GOAL OF THE EXERCISE:
Those lines of the data that hold the word "structures" are to be copied out.

EXERCISE INPUT:
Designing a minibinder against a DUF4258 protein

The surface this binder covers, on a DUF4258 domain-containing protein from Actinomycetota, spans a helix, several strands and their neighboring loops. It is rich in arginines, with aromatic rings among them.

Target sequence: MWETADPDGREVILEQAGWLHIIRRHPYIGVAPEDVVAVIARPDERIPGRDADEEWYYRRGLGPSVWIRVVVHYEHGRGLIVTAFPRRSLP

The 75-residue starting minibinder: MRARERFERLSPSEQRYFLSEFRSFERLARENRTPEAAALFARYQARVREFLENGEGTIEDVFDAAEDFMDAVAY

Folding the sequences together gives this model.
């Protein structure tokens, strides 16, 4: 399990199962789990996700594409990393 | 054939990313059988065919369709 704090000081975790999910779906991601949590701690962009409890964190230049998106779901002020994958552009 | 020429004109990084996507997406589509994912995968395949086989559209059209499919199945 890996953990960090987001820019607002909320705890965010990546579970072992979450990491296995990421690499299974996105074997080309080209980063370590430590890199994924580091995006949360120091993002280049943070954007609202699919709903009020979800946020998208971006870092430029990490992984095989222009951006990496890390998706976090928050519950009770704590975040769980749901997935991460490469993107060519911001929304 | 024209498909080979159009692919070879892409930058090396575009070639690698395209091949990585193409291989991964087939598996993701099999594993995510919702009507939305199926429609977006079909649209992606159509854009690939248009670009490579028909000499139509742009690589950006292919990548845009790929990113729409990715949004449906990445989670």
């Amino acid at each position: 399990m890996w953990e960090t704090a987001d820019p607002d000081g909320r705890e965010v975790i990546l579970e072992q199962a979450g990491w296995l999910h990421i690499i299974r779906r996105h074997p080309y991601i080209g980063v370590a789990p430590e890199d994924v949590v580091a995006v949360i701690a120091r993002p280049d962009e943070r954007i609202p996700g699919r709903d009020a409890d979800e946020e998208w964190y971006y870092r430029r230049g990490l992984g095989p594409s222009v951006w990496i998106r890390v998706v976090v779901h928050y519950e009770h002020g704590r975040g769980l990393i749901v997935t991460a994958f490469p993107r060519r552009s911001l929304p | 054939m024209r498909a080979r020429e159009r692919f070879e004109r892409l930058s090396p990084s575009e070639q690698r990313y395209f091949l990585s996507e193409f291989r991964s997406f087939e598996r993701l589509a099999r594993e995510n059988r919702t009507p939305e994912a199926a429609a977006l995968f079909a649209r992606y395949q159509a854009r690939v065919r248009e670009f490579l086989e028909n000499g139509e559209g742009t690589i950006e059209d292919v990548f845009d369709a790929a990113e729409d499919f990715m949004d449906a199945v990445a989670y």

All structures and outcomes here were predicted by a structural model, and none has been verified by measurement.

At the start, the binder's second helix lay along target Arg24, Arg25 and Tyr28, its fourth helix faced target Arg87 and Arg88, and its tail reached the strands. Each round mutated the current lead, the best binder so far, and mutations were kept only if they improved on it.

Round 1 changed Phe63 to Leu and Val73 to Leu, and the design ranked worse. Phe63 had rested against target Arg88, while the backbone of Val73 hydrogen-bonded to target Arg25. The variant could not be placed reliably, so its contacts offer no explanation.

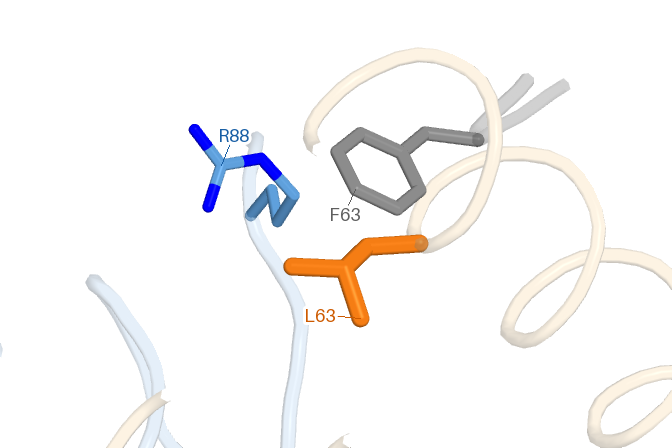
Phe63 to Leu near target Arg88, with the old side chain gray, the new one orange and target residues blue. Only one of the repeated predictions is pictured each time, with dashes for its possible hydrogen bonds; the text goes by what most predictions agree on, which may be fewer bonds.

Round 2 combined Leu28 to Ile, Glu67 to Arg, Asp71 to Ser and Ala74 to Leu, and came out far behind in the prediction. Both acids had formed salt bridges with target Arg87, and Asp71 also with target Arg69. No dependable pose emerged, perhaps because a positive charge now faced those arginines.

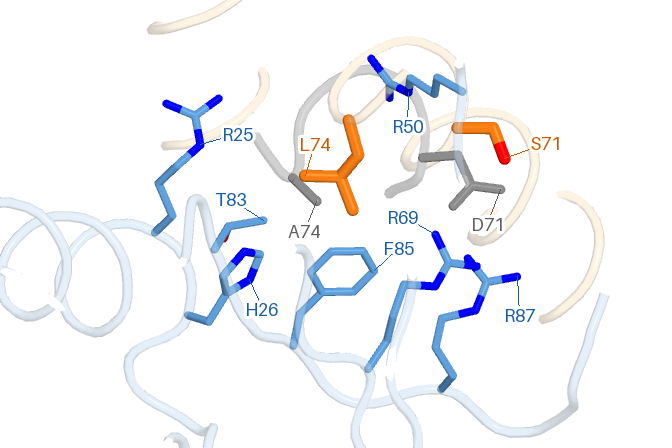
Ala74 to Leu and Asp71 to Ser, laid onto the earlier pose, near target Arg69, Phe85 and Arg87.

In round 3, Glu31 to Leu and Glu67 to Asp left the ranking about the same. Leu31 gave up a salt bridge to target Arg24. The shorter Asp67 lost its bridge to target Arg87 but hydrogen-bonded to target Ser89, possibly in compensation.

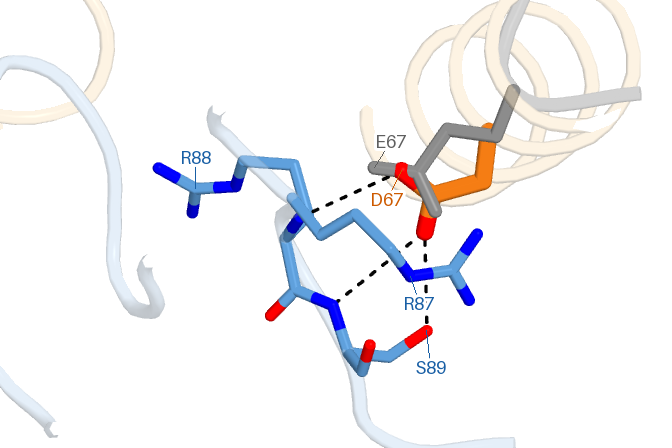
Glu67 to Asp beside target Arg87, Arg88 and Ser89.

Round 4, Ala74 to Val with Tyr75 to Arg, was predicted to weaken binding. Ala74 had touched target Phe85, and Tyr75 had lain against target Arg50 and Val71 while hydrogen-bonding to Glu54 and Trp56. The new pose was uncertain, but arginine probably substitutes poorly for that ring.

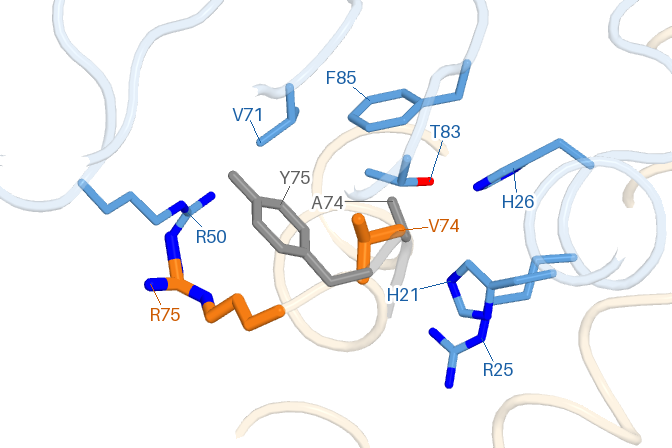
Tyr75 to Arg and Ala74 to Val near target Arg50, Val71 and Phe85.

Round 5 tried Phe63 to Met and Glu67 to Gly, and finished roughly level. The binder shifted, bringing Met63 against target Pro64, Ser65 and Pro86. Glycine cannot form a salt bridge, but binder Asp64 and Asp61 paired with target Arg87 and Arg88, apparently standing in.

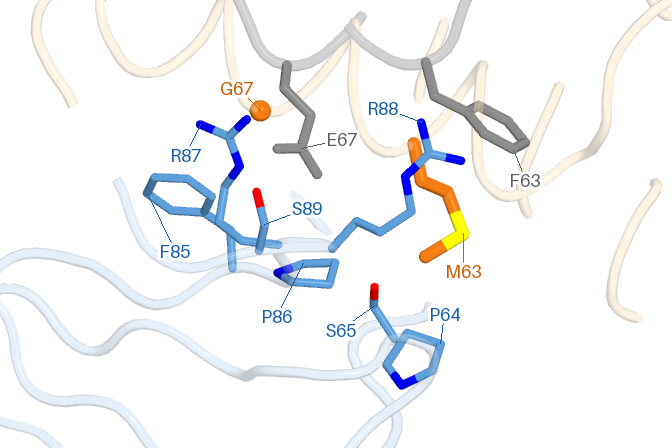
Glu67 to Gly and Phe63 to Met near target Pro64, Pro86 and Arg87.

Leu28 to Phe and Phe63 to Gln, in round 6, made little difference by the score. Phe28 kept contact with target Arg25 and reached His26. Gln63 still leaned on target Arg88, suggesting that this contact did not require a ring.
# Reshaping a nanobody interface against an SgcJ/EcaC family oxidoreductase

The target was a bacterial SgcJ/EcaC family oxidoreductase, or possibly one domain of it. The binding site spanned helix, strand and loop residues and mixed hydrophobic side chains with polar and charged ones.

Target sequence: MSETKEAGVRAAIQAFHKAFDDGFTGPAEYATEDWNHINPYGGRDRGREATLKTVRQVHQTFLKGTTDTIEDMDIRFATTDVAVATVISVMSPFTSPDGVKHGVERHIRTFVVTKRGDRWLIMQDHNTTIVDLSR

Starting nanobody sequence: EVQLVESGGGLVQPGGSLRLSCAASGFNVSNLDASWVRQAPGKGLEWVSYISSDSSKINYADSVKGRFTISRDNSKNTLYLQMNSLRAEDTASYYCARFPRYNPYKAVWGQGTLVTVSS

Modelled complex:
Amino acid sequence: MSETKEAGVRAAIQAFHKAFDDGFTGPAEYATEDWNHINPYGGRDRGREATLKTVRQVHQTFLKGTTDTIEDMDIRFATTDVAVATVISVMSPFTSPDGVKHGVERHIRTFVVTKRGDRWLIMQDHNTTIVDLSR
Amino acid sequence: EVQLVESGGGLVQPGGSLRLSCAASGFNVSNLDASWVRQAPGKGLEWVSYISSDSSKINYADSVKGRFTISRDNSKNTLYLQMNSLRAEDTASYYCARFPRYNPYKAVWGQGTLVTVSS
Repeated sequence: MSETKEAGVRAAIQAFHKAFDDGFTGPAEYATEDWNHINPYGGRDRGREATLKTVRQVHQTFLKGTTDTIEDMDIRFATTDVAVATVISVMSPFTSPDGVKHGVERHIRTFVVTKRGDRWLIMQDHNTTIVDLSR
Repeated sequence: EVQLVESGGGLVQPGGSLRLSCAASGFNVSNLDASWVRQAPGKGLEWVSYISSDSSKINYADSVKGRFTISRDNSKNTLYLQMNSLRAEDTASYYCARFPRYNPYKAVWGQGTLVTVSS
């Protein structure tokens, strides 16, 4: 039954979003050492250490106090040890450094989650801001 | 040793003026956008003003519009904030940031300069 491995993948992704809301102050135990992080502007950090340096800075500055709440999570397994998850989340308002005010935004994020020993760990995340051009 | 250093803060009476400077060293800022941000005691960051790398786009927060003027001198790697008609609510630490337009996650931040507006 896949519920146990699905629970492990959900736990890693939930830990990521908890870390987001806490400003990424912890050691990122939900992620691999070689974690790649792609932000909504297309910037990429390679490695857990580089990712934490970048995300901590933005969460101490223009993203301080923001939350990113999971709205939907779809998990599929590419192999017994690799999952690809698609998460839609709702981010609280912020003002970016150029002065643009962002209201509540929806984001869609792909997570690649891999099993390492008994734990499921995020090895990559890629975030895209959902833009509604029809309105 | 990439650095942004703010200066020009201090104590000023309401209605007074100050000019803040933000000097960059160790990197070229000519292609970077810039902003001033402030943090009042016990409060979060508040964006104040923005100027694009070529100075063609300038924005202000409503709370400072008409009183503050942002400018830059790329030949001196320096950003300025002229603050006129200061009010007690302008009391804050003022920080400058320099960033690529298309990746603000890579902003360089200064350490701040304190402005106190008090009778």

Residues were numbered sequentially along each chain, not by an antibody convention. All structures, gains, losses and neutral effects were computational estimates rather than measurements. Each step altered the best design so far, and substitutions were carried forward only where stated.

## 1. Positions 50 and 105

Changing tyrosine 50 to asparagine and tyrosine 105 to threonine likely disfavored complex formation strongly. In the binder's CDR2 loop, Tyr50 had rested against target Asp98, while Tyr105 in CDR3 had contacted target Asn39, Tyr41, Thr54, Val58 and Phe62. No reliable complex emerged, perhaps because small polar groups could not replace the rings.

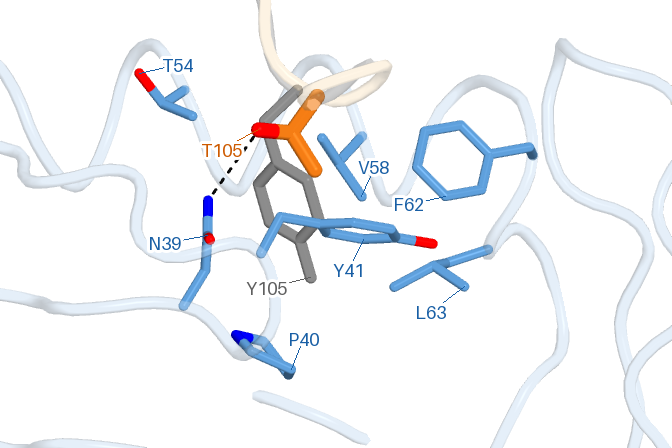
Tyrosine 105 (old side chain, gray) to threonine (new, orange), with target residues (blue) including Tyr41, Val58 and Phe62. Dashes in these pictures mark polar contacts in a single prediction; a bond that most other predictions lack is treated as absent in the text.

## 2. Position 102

REPLY TO THE EXERCISE:
All structures and outcomes here were predicted by a structural model, and none has been verified by measurement.
Residues were numbered sequentially along each chain, not by an antibody convention. All structures, gains, losses and neutral effects were computational estimates rather than measurements. Each step altered the best design so far, and substitutions were carried forward only where stated.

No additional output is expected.